2.2 Right of First Offer.
(a) If at any time, other than pursuant to an Exempt
Transfer, any Shareholder or their Related Party (each, a "Seller") desires to
Transfer any or all of the Shares or any rights to Shares held by such Seller
to any person, such Seller shall reduce to writing the terms pursuant to which
Seller desires to Transfer such Shares (a "Transfer Offer"). The Transfer Offer
shall identify the number of Shares to be transferred, the consideration for
the Shares, the identity of any third party offeror, and all the other terms
and conditions of such Transfer Offer. The Seller shall deliver the Transfer
Offer to the Company, Founders and Investors. Notwithstanding anything to the
contrary contained herein, for any Transfer by an Investor or Founder, or their
Exempt Transferees, of (i) Series A Preferred Stock, the rights set forth in
this Section 2.2 shall be limited to Transfer Offerees holding Series A
Preferred Stock, or (ii) Series B Preferred Stock, the rights set forth in this
Section 2.2 shall be limited to Transfer Offerees holding Series B Preferred
Stock and Section 2.3 shall not apply to any such Transfer of Series B
Preferred Stock.
(b) Subject to the conditions set forth in Section 2.2(a),
each Investor and Founder (collectively, the "Transfer Offerees") shall have
the right to purchase up to its pro rata
-3-
6
share of the Shares offered in the Transfer Offer, on the terms therein,
exercisable by written notice to the Seller within 20 days of receipt of the
Transfer Offer. For purposes of this Section 2.2(b), pro-rata share is
determined by the respective Share holdings of each Transfer Offeree, expressed
as a percentage of the total number of Shares held by all Transfer Offerees, on
an As Converted Basis (including all shares of Common Stock issued or issuable
upon the exercise of any outstanding options or warrants).

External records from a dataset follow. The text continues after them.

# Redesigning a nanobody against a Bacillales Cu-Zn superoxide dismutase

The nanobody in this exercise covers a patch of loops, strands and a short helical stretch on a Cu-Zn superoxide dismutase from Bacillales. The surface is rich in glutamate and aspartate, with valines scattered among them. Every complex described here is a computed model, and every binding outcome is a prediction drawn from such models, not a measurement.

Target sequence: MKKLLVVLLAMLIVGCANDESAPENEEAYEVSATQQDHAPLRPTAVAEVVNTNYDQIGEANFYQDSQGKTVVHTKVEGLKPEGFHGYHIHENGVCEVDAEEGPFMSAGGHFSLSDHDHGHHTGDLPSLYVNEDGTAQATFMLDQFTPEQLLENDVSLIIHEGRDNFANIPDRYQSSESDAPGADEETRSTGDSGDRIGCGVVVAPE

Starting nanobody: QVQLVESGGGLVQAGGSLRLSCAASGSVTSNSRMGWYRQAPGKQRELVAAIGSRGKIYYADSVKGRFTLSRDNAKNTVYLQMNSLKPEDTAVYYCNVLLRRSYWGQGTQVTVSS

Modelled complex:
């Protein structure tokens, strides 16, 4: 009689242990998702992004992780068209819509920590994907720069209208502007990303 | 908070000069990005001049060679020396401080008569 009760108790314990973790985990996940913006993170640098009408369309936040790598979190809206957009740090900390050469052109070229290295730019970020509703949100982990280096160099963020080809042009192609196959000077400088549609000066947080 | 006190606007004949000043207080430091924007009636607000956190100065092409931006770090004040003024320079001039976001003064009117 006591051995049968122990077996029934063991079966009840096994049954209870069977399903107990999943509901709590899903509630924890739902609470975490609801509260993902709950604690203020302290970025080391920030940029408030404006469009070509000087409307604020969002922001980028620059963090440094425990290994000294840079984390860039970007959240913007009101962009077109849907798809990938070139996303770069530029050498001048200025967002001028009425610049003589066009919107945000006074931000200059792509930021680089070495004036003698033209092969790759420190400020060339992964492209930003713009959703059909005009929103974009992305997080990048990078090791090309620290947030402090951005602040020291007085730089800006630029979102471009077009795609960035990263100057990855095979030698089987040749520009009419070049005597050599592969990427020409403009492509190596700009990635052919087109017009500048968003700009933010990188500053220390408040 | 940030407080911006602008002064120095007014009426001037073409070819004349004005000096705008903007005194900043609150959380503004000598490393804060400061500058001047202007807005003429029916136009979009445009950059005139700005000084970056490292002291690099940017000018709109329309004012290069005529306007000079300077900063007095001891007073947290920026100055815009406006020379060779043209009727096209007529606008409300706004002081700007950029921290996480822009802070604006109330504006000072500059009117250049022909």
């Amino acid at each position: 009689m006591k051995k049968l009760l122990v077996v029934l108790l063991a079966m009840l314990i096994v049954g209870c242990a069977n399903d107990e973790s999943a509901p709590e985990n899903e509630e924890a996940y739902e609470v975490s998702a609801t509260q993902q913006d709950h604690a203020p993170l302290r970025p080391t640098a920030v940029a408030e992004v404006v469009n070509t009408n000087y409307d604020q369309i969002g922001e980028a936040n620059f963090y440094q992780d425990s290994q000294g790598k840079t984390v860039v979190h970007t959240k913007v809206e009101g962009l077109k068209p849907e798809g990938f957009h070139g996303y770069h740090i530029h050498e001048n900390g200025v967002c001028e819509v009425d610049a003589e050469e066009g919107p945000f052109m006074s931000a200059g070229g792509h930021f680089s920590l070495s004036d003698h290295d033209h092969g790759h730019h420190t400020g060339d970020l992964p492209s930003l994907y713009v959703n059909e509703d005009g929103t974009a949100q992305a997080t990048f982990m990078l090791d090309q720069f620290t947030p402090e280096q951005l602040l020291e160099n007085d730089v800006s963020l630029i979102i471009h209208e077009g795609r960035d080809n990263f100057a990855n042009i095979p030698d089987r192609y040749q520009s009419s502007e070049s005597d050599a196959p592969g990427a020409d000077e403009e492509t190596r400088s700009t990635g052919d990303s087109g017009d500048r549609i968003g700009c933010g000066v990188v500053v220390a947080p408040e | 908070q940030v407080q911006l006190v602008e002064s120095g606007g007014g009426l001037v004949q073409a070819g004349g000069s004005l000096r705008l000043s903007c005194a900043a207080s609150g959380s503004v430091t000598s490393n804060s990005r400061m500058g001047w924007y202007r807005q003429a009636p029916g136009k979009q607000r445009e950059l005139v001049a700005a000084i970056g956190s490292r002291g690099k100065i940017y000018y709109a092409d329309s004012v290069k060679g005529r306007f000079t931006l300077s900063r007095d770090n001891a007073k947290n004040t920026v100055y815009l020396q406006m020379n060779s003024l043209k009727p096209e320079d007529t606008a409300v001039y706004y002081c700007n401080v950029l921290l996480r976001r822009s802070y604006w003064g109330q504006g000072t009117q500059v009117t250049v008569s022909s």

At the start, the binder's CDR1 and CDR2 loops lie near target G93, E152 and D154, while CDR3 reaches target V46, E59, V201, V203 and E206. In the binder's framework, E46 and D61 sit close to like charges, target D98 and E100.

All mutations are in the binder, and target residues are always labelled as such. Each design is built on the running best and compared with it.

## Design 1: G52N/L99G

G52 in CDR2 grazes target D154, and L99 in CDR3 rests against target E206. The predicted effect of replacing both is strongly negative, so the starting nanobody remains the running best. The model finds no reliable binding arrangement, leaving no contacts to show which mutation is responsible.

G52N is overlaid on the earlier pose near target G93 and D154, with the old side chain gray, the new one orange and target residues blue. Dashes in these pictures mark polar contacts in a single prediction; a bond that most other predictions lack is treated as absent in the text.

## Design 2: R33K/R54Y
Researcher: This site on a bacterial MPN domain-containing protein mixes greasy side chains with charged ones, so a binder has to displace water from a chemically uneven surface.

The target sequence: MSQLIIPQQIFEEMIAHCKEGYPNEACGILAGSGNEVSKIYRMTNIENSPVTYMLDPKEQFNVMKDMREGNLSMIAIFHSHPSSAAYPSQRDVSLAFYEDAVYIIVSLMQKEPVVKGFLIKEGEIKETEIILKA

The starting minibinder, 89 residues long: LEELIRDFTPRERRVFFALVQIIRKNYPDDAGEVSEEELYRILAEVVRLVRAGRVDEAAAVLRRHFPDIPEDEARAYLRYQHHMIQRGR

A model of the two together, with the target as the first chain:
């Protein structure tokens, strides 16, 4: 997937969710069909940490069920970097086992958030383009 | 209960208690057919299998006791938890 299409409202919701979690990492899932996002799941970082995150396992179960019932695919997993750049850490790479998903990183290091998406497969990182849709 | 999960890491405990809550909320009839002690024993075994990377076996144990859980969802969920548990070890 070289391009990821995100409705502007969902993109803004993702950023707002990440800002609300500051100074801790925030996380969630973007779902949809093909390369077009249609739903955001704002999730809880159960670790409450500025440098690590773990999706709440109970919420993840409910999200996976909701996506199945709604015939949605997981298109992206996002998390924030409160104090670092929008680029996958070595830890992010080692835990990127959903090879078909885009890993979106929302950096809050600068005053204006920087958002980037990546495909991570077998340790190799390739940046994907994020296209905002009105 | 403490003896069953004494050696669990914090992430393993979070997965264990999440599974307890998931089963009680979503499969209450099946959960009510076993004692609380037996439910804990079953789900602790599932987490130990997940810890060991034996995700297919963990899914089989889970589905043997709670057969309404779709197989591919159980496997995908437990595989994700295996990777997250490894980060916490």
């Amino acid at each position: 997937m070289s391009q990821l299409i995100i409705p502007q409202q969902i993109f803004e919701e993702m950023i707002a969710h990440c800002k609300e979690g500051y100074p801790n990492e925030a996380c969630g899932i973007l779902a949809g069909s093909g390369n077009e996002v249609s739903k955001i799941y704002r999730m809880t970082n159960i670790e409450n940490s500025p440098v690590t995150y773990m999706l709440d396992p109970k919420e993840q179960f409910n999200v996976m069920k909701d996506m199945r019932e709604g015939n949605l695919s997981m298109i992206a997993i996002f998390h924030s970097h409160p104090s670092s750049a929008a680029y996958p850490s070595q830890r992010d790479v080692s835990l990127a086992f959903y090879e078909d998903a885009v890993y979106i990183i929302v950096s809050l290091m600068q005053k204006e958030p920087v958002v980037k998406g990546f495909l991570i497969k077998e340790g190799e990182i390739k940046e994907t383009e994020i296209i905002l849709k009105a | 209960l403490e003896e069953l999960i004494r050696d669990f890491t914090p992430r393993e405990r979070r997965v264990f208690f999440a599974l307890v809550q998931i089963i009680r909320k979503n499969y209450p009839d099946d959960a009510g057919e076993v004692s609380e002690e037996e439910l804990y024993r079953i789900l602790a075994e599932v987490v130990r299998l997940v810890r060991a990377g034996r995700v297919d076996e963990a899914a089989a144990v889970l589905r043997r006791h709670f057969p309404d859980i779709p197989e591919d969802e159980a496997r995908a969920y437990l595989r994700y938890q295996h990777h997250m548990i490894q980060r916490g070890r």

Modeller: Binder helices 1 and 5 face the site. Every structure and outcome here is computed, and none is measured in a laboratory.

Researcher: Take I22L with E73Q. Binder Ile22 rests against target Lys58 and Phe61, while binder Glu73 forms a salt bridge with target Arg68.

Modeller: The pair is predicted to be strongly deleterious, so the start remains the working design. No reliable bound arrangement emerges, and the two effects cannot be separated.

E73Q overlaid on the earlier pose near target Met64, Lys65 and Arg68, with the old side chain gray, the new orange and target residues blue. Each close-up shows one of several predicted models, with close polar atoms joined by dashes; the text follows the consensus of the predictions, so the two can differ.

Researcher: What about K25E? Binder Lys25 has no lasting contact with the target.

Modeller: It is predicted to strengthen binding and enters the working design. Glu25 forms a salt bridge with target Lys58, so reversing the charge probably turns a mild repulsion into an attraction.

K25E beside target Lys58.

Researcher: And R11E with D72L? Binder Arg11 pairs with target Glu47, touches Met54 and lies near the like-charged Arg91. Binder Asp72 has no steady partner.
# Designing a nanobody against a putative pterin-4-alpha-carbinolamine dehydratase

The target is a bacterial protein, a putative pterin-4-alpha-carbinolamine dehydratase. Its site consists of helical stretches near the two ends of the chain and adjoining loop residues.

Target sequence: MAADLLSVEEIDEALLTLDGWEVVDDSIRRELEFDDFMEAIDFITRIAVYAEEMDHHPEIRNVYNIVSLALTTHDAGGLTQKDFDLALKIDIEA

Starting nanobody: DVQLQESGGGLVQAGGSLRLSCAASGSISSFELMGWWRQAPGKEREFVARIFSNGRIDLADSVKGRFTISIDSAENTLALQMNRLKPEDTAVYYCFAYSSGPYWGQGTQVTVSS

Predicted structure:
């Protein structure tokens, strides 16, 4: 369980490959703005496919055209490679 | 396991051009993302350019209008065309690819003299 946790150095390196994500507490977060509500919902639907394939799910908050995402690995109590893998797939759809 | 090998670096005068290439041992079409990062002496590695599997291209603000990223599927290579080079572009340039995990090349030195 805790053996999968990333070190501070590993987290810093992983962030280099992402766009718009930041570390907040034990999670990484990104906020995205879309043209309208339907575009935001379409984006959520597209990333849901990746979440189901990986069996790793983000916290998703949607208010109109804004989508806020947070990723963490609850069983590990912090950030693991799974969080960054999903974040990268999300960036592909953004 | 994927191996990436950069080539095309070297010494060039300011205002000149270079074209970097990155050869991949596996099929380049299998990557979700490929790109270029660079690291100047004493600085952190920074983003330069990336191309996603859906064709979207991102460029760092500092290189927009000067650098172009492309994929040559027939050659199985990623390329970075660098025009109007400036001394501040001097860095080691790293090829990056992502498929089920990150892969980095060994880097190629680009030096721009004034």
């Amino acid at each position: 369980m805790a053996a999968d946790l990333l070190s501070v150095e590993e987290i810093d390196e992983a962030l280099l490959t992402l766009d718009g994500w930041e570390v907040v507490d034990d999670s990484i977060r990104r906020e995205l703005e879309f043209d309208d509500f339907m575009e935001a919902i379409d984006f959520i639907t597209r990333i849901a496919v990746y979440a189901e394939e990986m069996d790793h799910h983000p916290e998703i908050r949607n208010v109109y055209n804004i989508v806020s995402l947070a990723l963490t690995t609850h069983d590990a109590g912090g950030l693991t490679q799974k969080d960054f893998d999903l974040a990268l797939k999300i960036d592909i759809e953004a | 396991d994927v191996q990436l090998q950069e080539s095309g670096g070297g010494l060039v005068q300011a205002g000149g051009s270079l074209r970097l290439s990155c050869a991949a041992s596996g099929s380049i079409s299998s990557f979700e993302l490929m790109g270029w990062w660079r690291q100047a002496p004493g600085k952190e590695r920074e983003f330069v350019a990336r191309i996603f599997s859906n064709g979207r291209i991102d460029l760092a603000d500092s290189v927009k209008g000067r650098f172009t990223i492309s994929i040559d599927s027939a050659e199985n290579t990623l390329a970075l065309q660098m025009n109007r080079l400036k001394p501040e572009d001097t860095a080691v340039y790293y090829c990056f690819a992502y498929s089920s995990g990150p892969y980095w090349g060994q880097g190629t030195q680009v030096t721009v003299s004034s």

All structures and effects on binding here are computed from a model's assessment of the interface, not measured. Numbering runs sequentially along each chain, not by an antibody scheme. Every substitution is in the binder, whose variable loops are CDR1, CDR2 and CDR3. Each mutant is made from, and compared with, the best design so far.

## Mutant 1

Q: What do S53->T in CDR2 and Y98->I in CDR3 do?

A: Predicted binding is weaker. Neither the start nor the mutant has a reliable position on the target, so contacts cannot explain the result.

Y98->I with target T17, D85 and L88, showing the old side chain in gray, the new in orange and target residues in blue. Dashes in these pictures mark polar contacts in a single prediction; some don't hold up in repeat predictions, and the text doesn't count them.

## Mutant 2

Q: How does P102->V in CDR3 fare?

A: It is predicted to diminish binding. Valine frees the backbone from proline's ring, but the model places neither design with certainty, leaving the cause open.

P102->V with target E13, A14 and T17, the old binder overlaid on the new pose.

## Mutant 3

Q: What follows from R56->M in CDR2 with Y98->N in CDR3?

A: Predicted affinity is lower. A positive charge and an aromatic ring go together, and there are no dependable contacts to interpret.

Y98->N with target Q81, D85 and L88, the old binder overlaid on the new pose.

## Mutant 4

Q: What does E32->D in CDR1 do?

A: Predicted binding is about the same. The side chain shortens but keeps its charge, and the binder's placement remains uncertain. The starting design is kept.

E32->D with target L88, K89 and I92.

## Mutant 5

(c) If, after expiration of the 20 day period in Section
2.2(b), any Transfer Offer Shares remain unsubscribed, then the Seller shall,
by written notice (the "Second Notice") no later than 5 days after expiration
of the 20 day period, offer the Transfer Offerees who have elected to purchase
Shares under Section 2.2(b) the right to purchase their pro-rata share of the
unsubscribed Shares, such right exercisable by written notice to the Seller
within 5 business days of receipt of the Second Notice. The Second Notice shall
state the number of unsubscribed Shares, and the pro-rata share of those Shares
for each Transfer Offeree. For purposes of this Section 2.2(c), pro-rata share
is determined by the respective Share holdings of each Transfer Offeree,
expressed as a percentage of the total number of Shares held by all Transfer
Offerees electing to purchase unsubscribed Shares, on an As Converted Basis,
including all shares of Common Stock issued or issuable upon the exercise of
any outstanding options or warrants. Transfer Offerees electing to purchase
unsubscribed Shares under this Section 2.2 (c) may assign to each other some or
all of their pro-rata share.
(d) The closing of the purchases of Shares by the Transfer
Offerees shall take place at the principal office of the Company at least 20
business days after the expiration of the Transfer Offer, or at least 20
business days after expiration of the Second Notice, whichever is later. At
such closing, the Transfer Offerees shall deliver a certified check or checks
in the appropriate amount to the Seller against delivery of certificates
representing the Shares so purchased, duly endorsed in blank for transfer or
accompanied by a stock power duly executed in blank. In the event that the
consideration specified in the Transfer Offer is other than cash, then the
Transfer Offerees may, at their option, deliver at such closing cash, in lieu
of such other consideration, in an amount equal to the fair market value of
such other consideration (as agreed upon by the parties or as determined by an
independent appraisal, agreed upon by the parties).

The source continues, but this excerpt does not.